- _Instructions to follow_
In the material below, find the line with "Pro53Lys near target Asp14, His17 and Leu79." and the line with "## Glu50Ser and Ile107Tyr". Output exactly those two lines and all lines between them, leaving out pictures.

- _Data in this exercise_
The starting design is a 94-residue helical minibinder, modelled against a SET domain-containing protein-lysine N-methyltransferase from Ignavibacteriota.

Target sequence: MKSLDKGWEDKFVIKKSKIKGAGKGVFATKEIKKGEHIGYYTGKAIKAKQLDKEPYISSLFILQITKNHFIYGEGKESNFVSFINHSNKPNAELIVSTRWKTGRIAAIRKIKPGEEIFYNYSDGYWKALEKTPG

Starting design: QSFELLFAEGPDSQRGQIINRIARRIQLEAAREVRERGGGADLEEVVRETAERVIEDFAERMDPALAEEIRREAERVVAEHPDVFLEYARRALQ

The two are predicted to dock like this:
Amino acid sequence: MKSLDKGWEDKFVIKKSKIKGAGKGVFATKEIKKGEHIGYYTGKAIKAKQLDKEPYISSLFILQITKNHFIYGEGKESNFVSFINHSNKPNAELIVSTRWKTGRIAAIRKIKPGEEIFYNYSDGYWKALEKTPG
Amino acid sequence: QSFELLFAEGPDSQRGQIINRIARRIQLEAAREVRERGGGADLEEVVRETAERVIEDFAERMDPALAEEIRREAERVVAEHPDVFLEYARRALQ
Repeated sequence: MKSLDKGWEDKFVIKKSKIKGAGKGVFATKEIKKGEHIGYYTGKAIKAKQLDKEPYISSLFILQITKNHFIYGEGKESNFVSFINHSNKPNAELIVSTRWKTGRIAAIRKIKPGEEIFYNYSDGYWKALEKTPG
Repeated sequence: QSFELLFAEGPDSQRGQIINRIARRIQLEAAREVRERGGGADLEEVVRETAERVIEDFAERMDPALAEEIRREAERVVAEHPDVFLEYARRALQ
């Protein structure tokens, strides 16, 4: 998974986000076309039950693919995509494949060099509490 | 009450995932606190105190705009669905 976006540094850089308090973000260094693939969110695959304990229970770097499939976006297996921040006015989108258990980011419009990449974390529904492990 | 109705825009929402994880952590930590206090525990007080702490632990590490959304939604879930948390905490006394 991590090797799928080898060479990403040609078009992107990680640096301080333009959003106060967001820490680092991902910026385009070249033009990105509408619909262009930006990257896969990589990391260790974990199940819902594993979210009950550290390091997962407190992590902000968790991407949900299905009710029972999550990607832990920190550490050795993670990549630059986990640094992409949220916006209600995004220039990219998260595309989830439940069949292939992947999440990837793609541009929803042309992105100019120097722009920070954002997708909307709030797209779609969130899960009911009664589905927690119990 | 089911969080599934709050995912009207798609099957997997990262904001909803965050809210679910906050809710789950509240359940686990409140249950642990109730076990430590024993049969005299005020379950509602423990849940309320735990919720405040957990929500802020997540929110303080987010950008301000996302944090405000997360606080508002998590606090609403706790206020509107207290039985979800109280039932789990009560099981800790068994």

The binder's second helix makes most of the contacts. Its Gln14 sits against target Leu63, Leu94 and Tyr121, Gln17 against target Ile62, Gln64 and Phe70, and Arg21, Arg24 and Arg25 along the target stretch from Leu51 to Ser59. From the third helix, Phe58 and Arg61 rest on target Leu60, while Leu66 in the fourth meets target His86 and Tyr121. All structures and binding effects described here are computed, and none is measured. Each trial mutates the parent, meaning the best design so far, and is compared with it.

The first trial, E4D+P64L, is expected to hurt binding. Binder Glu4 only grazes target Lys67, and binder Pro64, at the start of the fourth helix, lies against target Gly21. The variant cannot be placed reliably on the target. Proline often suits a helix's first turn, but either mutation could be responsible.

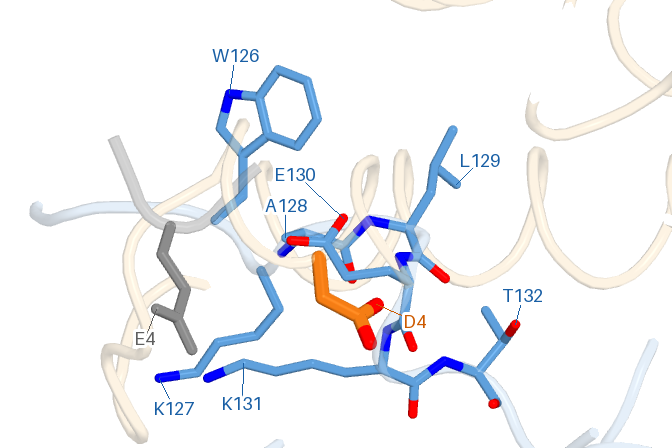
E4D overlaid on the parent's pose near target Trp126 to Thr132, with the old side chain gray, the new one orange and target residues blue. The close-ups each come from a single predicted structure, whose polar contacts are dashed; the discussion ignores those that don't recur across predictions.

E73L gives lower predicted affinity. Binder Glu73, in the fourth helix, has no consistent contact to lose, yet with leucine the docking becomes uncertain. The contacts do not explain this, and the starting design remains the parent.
* * *
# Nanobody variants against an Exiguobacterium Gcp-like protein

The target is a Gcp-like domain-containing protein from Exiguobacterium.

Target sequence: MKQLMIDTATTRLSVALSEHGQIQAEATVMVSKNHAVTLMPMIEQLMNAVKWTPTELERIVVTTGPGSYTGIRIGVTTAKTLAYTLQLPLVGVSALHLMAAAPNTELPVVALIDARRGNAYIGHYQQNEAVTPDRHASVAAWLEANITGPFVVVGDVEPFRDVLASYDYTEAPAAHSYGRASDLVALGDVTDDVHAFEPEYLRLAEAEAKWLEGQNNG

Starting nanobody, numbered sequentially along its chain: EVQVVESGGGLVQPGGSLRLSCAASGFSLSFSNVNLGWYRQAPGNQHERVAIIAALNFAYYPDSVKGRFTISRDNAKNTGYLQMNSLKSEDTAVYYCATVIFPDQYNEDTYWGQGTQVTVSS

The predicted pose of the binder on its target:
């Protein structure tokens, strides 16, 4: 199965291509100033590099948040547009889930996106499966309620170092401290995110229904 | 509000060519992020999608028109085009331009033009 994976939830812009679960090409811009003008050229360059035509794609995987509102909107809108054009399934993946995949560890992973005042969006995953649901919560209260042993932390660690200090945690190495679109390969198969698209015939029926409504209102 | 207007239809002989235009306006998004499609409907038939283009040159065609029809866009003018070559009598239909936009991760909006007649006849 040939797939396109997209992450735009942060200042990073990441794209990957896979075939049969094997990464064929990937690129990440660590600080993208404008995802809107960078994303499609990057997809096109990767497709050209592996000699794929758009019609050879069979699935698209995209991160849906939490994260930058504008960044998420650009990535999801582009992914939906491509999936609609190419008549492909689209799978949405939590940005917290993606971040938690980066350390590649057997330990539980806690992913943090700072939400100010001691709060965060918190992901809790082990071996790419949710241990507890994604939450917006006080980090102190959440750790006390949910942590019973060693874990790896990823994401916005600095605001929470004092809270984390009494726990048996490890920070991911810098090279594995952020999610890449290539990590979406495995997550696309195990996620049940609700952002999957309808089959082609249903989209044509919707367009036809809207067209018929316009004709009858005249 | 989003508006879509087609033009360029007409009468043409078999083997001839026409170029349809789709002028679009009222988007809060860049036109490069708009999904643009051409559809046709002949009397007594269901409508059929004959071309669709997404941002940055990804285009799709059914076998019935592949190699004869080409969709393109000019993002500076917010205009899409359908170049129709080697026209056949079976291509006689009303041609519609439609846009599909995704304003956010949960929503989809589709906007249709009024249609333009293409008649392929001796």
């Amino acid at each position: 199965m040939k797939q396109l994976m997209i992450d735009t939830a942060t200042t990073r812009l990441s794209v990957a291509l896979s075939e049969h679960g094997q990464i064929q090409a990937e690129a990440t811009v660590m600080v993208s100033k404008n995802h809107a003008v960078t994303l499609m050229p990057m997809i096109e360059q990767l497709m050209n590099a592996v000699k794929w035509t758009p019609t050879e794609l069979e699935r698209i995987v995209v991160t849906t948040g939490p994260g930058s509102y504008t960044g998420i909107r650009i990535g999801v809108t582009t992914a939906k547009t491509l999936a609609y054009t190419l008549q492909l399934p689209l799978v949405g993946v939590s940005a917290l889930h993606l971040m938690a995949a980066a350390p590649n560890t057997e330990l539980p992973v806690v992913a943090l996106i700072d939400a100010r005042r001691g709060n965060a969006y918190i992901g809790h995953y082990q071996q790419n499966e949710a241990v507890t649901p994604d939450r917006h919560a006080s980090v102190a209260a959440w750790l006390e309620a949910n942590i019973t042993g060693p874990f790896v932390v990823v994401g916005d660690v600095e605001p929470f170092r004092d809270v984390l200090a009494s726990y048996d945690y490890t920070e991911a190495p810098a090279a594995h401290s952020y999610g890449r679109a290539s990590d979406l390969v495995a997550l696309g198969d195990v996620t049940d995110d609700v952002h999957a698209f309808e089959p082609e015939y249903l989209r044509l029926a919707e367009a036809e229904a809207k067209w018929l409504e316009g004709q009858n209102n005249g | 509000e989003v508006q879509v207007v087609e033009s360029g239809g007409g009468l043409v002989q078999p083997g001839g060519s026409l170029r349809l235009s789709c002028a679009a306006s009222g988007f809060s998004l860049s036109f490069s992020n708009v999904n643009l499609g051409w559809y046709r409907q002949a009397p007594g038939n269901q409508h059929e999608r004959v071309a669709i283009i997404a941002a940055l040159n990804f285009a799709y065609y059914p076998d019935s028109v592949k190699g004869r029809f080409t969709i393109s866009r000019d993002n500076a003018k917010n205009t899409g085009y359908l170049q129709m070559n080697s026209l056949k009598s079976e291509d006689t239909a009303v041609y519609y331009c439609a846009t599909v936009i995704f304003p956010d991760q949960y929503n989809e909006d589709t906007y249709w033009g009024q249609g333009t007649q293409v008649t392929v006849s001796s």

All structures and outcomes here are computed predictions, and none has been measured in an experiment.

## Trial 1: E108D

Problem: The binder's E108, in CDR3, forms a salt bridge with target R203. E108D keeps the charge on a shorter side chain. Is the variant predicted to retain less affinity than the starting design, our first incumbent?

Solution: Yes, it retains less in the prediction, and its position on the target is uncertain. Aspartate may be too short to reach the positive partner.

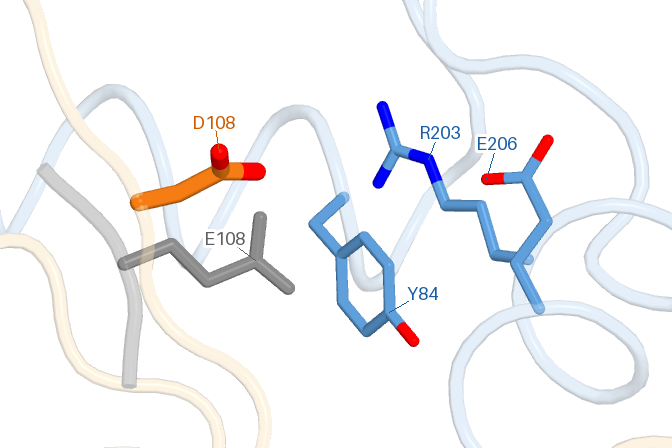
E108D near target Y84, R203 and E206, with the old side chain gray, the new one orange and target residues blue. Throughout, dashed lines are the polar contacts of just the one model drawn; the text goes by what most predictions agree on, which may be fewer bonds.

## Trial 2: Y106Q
---
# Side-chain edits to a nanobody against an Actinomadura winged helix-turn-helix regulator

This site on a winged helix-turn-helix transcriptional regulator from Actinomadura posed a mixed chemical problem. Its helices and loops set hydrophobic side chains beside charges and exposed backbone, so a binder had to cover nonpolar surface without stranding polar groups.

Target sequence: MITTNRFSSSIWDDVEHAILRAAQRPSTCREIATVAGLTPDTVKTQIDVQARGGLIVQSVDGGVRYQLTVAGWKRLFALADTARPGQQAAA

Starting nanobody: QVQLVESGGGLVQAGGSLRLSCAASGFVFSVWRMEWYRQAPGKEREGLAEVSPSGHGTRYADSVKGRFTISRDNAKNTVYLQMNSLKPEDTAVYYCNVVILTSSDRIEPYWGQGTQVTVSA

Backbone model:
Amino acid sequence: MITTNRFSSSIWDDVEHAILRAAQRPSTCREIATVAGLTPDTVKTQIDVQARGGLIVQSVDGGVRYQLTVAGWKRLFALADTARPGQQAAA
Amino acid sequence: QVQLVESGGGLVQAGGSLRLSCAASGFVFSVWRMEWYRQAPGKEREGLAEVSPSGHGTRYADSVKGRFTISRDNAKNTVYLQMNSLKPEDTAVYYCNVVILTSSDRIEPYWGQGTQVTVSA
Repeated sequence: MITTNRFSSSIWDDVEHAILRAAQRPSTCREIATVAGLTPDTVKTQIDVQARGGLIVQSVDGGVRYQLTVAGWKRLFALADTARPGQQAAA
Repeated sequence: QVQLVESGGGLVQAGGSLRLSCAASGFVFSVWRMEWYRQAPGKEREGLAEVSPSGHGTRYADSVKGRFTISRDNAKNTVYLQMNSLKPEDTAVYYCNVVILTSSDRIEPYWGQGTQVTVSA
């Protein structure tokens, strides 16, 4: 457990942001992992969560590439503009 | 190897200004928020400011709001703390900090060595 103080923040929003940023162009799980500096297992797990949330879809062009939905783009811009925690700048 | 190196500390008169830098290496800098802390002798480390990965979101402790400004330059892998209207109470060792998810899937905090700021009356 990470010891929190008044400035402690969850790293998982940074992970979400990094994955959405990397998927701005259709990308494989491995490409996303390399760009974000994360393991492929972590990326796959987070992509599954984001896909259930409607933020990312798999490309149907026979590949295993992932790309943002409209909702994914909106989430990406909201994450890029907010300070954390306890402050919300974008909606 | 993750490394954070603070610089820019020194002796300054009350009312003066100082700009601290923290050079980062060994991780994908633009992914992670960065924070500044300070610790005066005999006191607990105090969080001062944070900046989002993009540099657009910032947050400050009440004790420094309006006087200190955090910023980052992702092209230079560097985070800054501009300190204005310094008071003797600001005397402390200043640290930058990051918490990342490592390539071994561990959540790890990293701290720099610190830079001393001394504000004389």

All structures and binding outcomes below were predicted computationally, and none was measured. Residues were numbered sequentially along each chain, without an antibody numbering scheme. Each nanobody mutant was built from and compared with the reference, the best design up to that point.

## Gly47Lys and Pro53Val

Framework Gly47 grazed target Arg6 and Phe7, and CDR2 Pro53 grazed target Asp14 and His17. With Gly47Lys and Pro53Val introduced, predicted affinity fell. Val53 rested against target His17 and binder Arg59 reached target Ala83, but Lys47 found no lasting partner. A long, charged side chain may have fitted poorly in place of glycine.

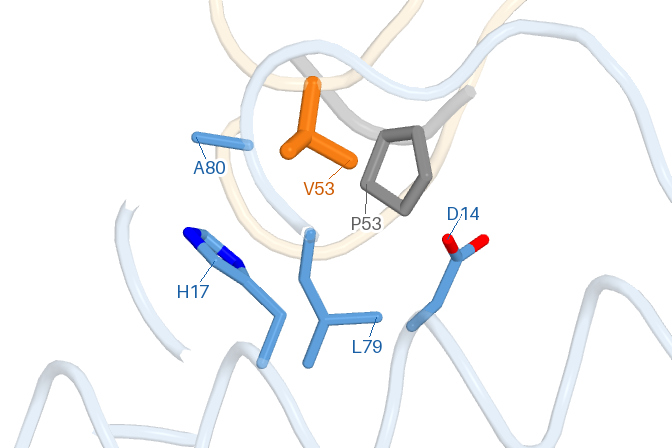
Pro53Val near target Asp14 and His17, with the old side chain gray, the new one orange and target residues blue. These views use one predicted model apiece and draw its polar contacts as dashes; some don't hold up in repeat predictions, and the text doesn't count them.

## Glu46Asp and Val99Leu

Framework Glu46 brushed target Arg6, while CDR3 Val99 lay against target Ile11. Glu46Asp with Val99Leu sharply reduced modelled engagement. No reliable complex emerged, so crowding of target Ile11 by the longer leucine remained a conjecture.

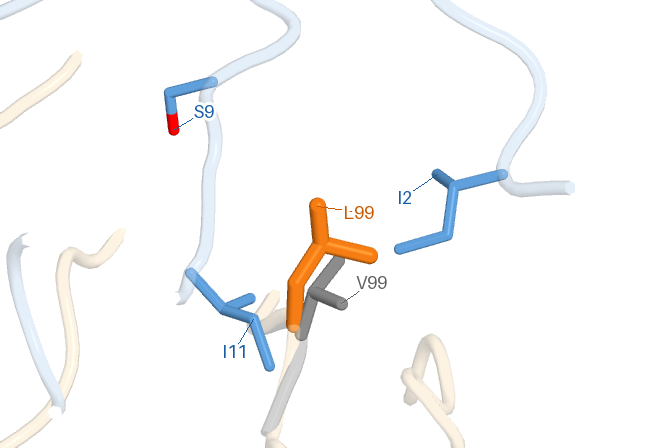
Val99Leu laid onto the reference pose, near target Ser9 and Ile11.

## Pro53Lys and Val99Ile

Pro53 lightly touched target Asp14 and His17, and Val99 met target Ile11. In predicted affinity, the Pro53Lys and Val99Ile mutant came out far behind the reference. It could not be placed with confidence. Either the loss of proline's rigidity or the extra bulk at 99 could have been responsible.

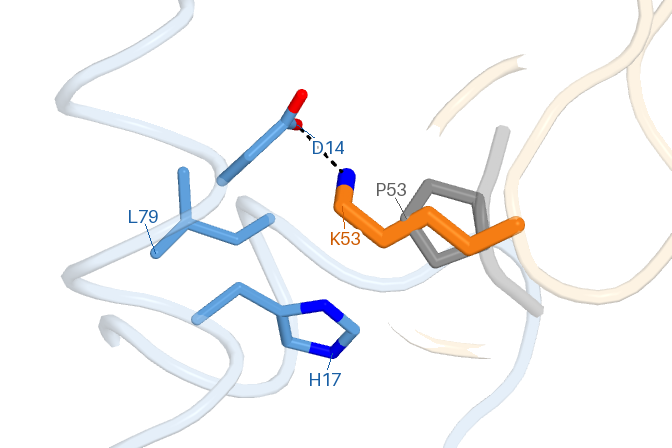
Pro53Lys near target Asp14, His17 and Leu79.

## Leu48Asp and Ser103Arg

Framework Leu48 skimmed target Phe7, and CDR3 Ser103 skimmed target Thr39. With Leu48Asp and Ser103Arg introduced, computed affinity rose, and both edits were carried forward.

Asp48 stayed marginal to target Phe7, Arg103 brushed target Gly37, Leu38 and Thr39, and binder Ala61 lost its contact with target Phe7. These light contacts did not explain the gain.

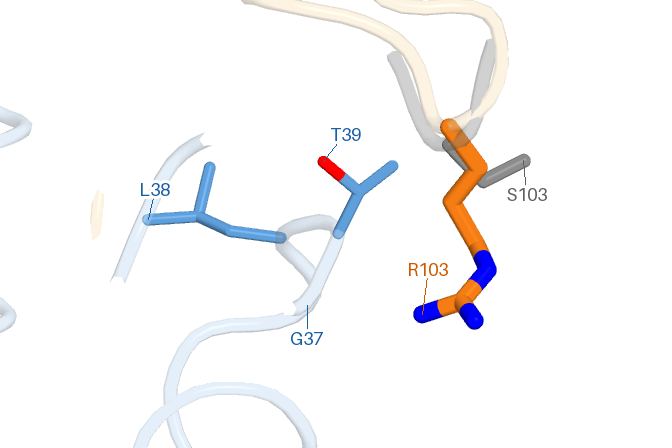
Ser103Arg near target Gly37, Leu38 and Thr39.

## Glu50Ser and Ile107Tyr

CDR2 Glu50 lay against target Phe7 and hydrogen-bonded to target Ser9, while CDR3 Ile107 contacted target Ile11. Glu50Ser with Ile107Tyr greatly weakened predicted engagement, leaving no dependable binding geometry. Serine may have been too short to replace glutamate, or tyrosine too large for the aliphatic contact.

- _Written response_
Pro53Lys near target Asp14, His17 and Leu79.

## Leu48Asp and Ser103Arg

Framework Leu48 skimmed target Phe7, and CDR3 Ser103 skimmed target Thr39. With Leu48Asp and Ser103Arg introduced, computed affinity rose, and both edits were carried forward.

Asp48 stayed marginal to target Phe7, Arg103 brushed target Gly37, Leu38 and Thr39, and binder Ala61 lost its contact with target Phe7. These light contacts did not explain the gain.

Ser103Arg near target Gly37, Leu38 and Thr39.

## Glu50Ser and Ile107Tyr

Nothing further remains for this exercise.